Activity => Restate, exactly as written, the entries below from the line that holds "A large decrease" through the line that holds "I38 pairs through". Pictures are not part of the copy.

Stored items =>
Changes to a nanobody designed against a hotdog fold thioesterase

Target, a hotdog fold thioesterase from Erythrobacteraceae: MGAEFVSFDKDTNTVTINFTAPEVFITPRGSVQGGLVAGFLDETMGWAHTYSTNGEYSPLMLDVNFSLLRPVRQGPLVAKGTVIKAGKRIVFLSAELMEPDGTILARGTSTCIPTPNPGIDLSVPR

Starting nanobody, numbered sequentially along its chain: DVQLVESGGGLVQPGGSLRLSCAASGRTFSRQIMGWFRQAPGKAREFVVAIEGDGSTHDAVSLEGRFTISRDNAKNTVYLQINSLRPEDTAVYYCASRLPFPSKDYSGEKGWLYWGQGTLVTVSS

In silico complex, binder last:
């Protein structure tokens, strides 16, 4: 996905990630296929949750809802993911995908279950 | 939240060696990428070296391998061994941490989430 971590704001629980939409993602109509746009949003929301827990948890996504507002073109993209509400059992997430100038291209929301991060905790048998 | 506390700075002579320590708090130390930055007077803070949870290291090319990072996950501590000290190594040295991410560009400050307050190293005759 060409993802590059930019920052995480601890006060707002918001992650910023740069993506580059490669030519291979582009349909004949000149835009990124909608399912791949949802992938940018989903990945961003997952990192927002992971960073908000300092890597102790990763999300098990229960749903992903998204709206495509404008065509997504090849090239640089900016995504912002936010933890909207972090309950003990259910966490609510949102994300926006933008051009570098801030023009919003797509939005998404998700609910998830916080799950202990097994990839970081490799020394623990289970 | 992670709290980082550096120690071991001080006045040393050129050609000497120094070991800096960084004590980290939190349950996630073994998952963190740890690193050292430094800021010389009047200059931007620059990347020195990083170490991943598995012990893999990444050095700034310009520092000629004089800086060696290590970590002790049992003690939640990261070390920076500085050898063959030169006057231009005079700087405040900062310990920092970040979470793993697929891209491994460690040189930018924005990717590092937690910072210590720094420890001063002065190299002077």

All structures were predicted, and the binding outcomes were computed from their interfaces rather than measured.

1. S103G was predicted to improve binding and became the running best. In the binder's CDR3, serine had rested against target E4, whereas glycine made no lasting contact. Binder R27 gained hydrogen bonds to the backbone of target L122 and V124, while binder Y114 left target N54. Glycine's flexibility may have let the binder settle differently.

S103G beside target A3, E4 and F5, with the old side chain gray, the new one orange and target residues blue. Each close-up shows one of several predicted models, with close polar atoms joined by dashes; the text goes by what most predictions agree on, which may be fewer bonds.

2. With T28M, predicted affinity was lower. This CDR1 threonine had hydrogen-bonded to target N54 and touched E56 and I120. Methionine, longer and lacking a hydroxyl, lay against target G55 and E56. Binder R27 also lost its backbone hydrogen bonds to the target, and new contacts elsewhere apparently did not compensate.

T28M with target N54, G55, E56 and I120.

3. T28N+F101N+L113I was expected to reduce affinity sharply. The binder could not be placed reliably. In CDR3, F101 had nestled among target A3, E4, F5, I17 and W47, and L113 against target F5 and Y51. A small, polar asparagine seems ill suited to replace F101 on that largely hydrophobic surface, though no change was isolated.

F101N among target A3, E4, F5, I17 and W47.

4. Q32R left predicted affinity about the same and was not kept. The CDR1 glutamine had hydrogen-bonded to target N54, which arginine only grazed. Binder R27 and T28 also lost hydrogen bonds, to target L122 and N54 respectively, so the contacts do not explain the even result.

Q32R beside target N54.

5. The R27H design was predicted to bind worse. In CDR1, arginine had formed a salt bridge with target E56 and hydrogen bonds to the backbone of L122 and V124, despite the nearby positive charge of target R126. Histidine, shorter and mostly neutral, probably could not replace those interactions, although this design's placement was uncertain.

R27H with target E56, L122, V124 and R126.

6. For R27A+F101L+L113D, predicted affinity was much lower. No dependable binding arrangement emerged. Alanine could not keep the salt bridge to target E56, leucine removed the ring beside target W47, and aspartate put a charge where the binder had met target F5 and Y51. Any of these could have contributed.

...

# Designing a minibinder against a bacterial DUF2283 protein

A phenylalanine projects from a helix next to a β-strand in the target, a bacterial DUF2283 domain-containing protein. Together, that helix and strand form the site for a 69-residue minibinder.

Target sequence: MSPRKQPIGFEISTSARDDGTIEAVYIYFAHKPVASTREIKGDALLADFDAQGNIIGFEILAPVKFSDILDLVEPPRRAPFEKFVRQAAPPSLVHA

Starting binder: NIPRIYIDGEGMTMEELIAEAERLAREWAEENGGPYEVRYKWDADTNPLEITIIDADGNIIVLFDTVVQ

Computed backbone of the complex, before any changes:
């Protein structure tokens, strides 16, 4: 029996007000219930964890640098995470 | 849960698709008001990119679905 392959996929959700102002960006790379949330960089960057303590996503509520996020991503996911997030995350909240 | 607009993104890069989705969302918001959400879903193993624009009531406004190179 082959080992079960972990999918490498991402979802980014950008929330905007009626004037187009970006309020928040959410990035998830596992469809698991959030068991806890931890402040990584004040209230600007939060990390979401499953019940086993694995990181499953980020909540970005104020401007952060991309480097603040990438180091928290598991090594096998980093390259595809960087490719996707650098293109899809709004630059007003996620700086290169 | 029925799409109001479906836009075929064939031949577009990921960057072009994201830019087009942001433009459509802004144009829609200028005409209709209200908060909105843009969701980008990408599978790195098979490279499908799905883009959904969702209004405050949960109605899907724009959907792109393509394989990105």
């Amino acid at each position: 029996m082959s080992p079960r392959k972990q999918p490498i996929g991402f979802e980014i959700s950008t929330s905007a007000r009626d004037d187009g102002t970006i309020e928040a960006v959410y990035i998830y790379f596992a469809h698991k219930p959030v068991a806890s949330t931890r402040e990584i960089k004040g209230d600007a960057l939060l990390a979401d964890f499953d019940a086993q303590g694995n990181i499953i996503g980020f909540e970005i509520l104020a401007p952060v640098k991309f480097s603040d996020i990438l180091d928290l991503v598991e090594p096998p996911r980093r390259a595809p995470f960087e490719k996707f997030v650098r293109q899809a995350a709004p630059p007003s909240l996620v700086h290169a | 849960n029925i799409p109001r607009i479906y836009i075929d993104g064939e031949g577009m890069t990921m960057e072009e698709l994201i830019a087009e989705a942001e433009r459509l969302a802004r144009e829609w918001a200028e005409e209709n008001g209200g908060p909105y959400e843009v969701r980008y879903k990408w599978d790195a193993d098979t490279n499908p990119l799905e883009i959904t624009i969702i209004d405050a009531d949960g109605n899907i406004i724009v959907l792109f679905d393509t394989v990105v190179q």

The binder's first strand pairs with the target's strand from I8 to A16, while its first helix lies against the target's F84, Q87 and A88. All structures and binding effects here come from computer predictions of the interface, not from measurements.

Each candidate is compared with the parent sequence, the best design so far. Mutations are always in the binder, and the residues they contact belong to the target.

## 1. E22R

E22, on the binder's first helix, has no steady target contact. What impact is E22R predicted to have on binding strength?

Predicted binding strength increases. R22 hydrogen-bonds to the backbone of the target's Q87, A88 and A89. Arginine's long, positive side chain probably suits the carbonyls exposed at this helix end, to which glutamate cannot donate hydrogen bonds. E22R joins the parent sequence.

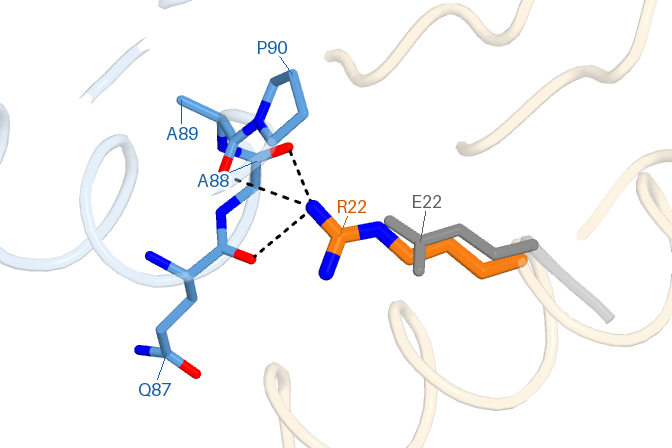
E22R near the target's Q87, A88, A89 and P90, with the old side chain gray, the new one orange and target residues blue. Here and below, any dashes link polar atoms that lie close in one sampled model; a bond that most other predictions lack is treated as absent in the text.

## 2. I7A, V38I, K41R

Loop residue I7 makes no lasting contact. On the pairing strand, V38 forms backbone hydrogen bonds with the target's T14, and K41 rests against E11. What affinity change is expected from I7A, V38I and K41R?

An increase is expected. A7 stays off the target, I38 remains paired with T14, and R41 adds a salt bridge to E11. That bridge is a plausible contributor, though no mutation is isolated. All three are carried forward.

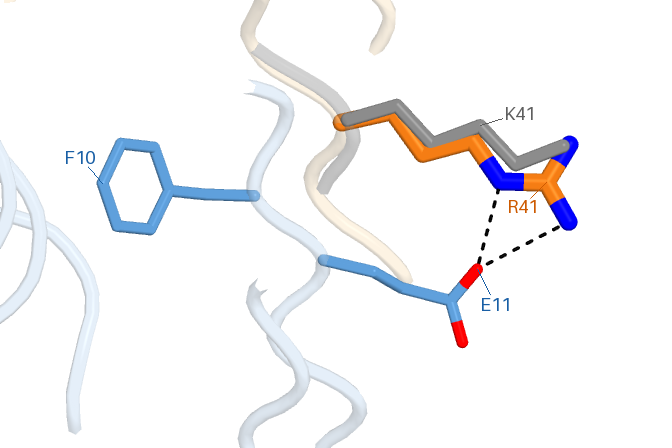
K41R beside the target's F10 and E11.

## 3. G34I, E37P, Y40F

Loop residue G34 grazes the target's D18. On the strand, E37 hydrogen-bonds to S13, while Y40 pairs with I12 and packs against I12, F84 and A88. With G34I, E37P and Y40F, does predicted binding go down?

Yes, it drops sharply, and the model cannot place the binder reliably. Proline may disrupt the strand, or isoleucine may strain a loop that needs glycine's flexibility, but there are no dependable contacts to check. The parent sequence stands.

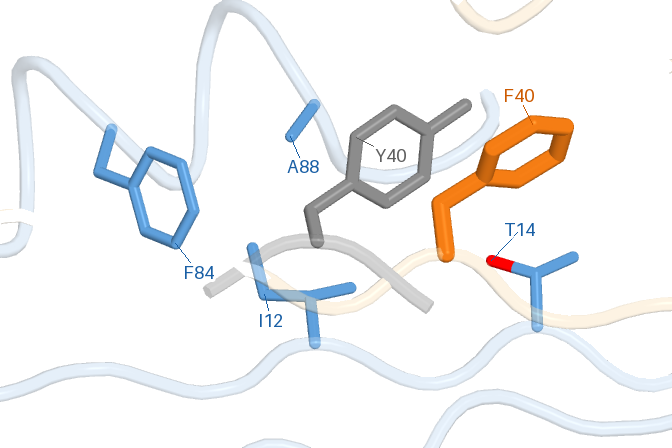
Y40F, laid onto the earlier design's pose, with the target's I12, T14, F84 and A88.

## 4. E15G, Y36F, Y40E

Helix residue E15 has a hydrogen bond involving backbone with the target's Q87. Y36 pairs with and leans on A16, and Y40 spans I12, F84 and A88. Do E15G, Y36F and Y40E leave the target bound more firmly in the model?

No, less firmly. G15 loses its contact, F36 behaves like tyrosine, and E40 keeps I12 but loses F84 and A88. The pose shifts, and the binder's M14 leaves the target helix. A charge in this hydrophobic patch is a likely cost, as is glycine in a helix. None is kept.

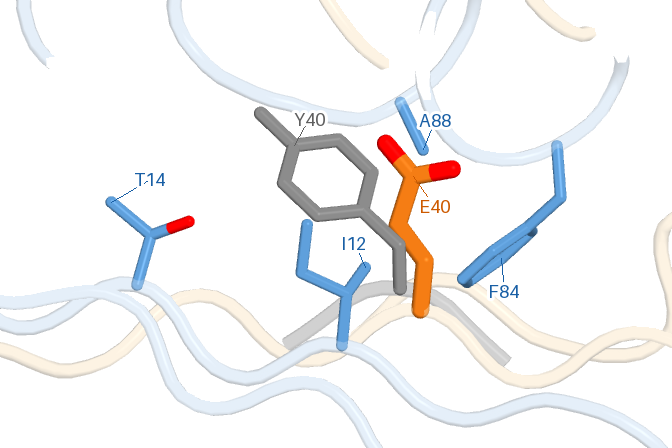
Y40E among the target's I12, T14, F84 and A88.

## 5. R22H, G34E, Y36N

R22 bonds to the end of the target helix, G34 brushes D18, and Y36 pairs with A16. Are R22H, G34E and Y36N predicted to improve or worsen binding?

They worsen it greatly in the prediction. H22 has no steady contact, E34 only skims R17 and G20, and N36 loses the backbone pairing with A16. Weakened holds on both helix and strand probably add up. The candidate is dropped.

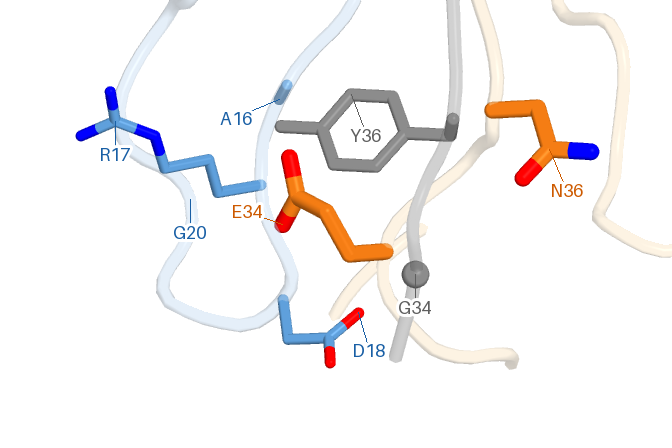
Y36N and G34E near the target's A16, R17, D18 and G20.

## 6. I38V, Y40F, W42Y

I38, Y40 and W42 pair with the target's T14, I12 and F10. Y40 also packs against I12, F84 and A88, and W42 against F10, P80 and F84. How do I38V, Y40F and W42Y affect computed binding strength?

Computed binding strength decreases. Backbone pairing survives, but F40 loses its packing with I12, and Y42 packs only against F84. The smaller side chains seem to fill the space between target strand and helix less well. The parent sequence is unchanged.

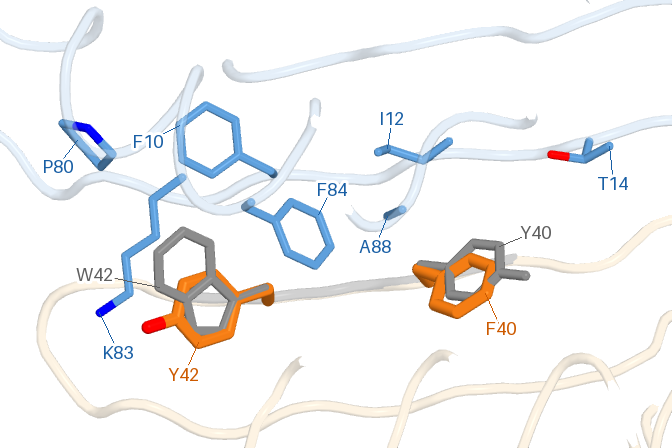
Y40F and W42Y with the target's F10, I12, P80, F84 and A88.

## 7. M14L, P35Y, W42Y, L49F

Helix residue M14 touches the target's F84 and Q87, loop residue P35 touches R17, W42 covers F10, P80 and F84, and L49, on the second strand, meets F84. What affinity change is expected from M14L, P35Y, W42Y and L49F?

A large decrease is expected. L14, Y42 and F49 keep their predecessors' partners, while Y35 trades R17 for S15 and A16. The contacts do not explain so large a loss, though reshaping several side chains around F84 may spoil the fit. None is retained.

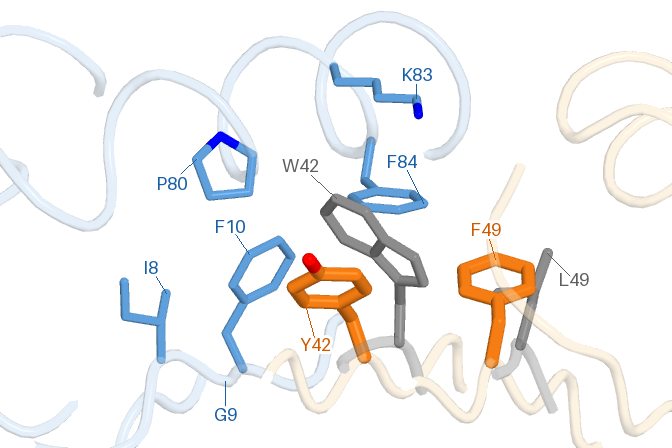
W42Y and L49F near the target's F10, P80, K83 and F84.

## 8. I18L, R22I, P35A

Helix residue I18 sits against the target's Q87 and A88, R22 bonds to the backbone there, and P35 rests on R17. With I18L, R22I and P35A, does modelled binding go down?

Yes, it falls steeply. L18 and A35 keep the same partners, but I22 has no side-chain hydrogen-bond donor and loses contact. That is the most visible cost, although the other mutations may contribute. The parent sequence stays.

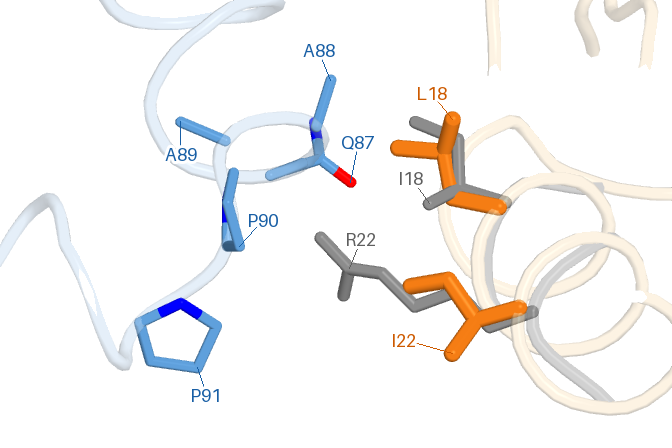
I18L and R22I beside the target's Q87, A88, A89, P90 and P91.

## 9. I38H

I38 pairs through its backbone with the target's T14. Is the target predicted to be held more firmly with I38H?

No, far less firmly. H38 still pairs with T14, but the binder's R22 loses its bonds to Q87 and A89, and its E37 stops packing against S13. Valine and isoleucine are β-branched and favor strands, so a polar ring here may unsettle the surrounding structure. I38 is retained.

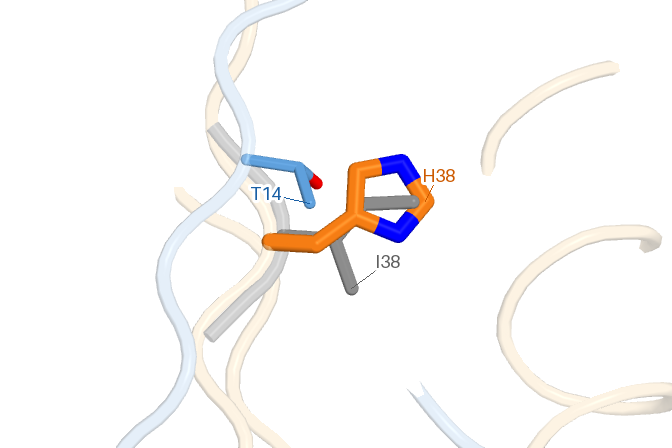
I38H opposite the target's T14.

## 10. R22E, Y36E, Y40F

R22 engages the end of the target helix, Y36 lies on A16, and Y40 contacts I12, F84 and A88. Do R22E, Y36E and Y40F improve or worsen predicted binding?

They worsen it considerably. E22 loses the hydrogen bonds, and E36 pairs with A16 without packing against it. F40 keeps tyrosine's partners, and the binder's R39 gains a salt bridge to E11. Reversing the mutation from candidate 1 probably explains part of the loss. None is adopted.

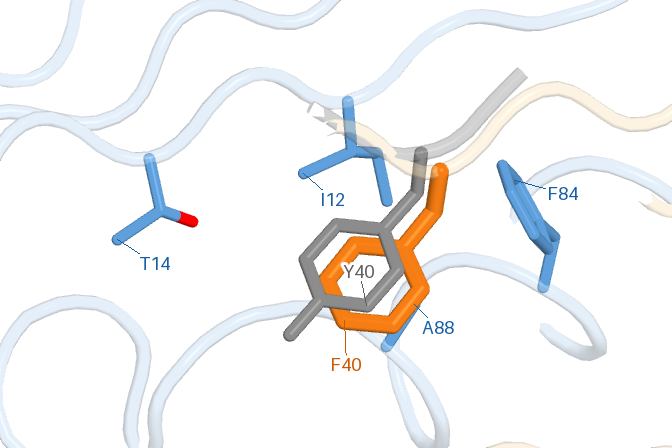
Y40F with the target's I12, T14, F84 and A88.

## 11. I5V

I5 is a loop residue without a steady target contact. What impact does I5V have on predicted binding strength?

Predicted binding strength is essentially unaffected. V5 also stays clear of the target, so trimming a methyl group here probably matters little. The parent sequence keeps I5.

Result of this exercise =>
A large decrease is expected. L14, Y42 and F49 keep their predecessors' partners, while Y35 trades R17 for S15 and A16. The contacts do not explain so large a loss, though reshaping several side chains around F84 may spoil the fit. None is retained.

W42Y and L49F near the target's F10, P80, K83 and F84.

## 8. I18L, R22I, P35A

Helix residue I18 sits against the target's Q87 and A88, R22 bonds to the backbone there, and P35 rests on R17. With I18L, R22I and P35A, does modelled binding go down?

Yes, it falls steeply. L18 and A35 keep the same partners, but I22 has no side-chain hydrogen-bond donor and loses contact. That is the most visible cost, although the other mutations may contribute. The parent sequence stays.

I18L and R22I beside the target's Q87, A88, A89, P90 and P91.

## 9. I38H

I38 pairs through its backbone with the target's T14. Is the target predicted to be held more firmly with I38H?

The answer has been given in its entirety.